UW-Health: Call me Dr. Ishmael: Study shows emergency department receives a novel’s worth of medical records per patient

MADISON, Wis. – The volume of electronic medical notes per patient available to emergency medicine providers has grown 30-fold in 17 years, according to a new study from the University of Wisconsin School of Medicine and Public Health.

This presents an emergency care team with a novel’s worth of words they must sift through to understand the medical history of patients they are often meeting for the first time.

When a patient is seen in the emergency department, physicians review available records in a process often referred to as a “chart biopsy.” Physicians skim through previously recorded notes to make sure they are aware of medical conditions that may pertain to a patient’s visit.

As records store more and more data, this task has become increasingly difficult, according to Dr. Brian Patterson, associate professor of emergency medicine, UW School of Medicine and Public Health, emergency medicine physician, UW Health and lead author of the study.

The study tells a dramatic story of providers adrift on an ocean of notes within electronic health records, he said.

“That’s why we called the paper, ‘Call me Dr. Ishmael,’ after Herman Melville’s classic seafaring novel, ‘Moby Dick,’” Patterson said.

Patterson and his collaborators analyzed data from about 731,000 patient visits between 2006, when UW Health began to use electronic health records, and January 2023. The visits took place at two UW Health emergency rooms; University Hospital, which is the larger of the two facilities and has been in operation for many decades, and East Madison Hospital, which opened in 2015. In 2006, the median patient had five notes; by 2022, the median patient had 359 notes.

By the end of the study period, one in five patients arrives in the emergency room with a chart the size of Moby Dick, which comprises more than 206,000 words, according to the study. Nearly 4% of patients have charts the size of Leo Tolstoy’s “War and Peace,” a saga that clocks in at more than 560,000 words.

“Prior to 2010, reading a chart biopsy for the average patient involved skimming several notes, not easy but possible within a few minutes,” Patterson said. “This task has become more burdensome, to the point where it is often impossible to get a handle on a patient’s history within the time constraints of an emergency visit.”

These notes are valuable and important to keep for a patient’s comprehensive medical history and care. Prior to these notes, emergency medicine providers often didn’t have the valuable information they needed to care for patients. Within the context of modern emergency rooms, it’s about being able to comprehend the key information efficiently, he said.

“Unfortunately, we’ve become victims of our own success, and in many cases, we’ve shifted from not knowing enough about a patient to having an overwhelming amount of information about a patient to review in one sitting,” Patterson said.

While emergency providers must synthesize the information quickly to decide how to treat the patients, the chart biopsy process is not necessarily easier for physicians who treat patients that end up being admitted to the hospital after an emergency room visit, according to Patterson, because admitted patients tend to have larger medical charts.
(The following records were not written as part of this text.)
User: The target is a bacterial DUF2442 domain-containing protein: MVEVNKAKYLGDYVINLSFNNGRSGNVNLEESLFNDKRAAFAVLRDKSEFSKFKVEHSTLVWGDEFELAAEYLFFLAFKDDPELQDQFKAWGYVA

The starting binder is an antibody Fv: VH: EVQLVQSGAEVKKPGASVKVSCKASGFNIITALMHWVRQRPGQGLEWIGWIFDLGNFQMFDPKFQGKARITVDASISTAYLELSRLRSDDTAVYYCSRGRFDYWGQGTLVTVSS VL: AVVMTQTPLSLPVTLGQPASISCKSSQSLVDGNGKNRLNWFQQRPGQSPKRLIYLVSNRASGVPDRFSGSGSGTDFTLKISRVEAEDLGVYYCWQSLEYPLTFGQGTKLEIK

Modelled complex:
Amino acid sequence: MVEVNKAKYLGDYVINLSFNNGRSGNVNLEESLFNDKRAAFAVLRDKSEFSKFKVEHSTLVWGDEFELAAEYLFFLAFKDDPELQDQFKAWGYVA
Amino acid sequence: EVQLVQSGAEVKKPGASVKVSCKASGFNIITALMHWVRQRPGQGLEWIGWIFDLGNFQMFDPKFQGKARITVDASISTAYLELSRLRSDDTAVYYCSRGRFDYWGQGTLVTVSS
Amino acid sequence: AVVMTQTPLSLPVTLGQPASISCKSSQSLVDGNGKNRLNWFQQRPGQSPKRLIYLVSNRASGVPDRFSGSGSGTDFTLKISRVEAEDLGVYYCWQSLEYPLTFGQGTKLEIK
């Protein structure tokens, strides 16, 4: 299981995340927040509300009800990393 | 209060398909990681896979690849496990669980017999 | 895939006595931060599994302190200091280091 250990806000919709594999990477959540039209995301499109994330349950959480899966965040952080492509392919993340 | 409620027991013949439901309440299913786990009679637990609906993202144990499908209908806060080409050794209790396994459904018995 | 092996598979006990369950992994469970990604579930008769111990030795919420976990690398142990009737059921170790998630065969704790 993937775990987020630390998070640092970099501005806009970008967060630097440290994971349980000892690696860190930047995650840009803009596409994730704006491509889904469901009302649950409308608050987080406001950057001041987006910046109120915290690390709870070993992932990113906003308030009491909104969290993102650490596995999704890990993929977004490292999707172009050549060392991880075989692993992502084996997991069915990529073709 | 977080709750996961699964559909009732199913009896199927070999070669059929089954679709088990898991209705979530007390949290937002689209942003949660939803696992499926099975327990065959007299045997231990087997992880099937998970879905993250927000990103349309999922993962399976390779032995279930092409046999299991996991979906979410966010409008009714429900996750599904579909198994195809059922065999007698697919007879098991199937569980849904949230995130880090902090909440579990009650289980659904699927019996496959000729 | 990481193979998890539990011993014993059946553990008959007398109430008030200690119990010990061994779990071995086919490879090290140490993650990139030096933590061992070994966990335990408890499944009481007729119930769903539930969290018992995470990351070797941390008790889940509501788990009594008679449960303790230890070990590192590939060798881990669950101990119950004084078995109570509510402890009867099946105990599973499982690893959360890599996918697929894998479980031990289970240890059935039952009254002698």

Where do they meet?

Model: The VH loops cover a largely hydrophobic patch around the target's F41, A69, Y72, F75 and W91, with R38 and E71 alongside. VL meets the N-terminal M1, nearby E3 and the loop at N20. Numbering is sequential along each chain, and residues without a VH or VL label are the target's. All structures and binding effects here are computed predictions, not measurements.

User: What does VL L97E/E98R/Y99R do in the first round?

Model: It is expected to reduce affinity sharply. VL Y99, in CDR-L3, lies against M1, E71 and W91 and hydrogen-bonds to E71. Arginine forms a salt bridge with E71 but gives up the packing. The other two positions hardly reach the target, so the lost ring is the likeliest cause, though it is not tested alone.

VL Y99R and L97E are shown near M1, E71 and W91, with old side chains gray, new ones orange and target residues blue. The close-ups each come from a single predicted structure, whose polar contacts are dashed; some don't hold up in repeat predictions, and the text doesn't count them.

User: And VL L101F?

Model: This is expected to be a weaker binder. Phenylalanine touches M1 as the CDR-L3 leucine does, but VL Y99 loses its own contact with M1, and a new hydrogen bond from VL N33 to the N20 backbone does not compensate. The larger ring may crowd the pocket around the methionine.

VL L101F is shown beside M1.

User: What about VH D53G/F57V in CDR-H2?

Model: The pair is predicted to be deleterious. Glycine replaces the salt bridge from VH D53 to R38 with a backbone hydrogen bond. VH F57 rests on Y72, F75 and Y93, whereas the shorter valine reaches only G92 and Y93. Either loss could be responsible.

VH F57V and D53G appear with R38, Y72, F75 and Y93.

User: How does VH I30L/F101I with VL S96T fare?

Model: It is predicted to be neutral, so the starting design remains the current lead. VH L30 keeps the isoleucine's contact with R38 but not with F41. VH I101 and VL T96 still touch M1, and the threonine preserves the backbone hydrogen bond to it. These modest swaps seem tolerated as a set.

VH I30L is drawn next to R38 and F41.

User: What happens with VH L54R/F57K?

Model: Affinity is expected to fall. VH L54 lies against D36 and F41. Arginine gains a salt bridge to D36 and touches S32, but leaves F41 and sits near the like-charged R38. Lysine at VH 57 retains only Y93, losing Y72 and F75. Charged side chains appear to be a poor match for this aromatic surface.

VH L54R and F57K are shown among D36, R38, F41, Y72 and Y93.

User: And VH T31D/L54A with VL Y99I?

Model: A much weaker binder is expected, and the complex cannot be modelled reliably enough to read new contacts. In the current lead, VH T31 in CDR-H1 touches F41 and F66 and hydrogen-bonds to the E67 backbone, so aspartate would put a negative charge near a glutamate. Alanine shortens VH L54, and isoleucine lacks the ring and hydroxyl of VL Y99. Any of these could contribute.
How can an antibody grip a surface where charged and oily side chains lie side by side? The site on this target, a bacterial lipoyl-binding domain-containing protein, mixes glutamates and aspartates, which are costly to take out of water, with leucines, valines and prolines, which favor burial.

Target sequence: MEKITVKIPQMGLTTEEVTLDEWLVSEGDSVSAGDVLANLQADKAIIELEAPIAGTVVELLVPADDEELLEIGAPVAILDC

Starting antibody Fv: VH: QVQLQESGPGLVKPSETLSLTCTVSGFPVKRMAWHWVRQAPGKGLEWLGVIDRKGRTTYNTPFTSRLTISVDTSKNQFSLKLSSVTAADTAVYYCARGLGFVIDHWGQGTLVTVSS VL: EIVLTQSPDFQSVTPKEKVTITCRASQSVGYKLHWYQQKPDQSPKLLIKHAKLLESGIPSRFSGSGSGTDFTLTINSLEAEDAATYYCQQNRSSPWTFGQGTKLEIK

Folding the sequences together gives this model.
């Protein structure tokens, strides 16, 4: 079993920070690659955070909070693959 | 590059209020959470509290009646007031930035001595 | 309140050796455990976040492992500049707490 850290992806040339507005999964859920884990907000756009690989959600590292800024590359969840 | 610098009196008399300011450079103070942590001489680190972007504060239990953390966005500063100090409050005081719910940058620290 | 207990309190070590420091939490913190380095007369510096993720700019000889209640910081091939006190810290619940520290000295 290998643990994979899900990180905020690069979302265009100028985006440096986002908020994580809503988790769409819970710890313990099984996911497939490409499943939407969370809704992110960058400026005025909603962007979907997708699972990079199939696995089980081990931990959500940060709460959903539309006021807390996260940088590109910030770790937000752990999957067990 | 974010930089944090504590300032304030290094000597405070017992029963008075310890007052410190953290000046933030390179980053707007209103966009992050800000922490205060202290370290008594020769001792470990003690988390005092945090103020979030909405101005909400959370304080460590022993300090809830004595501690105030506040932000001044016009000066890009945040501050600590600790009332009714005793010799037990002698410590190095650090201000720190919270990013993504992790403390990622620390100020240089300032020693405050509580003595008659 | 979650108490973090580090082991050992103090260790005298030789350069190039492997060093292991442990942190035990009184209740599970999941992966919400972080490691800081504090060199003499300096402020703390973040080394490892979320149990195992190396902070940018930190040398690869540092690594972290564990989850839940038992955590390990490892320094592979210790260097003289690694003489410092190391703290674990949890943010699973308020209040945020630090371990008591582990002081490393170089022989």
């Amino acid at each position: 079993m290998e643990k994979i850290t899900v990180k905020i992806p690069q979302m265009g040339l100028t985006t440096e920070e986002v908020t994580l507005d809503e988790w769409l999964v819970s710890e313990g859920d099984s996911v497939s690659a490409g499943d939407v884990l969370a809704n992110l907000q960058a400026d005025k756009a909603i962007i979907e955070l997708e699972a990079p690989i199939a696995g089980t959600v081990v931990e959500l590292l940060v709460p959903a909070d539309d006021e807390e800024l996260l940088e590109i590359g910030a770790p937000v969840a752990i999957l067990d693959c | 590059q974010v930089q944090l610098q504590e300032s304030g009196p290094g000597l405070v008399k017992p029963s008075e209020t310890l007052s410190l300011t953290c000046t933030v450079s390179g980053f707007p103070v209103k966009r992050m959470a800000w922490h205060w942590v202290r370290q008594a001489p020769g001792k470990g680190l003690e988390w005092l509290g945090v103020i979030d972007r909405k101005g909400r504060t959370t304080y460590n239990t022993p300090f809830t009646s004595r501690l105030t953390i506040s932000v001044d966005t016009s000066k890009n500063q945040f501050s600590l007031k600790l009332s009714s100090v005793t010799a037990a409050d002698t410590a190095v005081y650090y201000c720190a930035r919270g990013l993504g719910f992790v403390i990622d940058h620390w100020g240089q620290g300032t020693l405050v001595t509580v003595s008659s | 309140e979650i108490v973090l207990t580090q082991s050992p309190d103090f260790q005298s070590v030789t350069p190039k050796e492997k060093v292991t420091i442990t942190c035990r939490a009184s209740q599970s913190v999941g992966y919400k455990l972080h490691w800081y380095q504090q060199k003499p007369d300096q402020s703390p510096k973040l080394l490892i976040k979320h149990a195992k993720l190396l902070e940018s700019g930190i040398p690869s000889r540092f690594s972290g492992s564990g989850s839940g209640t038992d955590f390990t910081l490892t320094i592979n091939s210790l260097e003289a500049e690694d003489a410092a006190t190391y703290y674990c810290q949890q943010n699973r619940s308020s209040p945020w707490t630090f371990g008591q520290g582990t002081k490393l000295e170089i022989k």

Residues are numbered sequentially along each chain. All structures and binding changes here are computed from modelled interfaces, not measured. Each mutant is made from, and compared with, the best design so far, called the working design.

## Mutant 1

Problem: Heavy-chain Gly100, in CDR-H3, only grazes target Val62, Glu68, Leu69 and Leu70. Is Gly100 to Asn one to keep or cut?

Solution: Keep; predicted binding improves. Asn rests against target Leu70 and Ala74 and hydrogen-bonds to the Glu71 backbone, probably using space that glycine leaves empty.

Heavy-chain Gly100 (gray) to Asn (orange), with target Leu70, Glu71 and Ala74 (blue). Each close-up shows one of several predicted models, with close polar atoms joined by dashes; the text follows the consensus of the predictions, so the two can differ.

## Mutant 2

The research team used the programming language Python to help rate the size of the charts, using the total number of notes, word count and tokens, which are clusters of characters used by artificial intelligence models to represent fundamental units of text.

While information in electronic health record notes improves patient care, researchers explained that clinicians need better ways to synthesize the data because they currently risk missing critical pieces of data. Artificial intelligence large language models that can analyze charts may help providers navigate this expanding body of data, according to Frank Liao, senior director of digital health and emerging technologies at UW Health, and a co-author of the study.

“These large language models can be trained to generate concise and relevant summaries of patient data, allowing physicians to quickly grasp essential information without sifting through extensive notes, potentially reducing the cognitive load on the physician,” he said.

One limitation is the current constraints on the number of tokens that can be analyzed. For example, when this study was published, GPT-4 Turbo had an upper limit of 128,000 tokens while the median size of electronic health record notes for a patient aged 65 or older contains almost 139,000 tokens.

The study was published in the Journal of the American Medical Informatics Association.

Other members of the UW research team include Daniel Hekman, Dr. Azita Hamedani, Dr. Manish Shah, and Dr. Majid Afshar.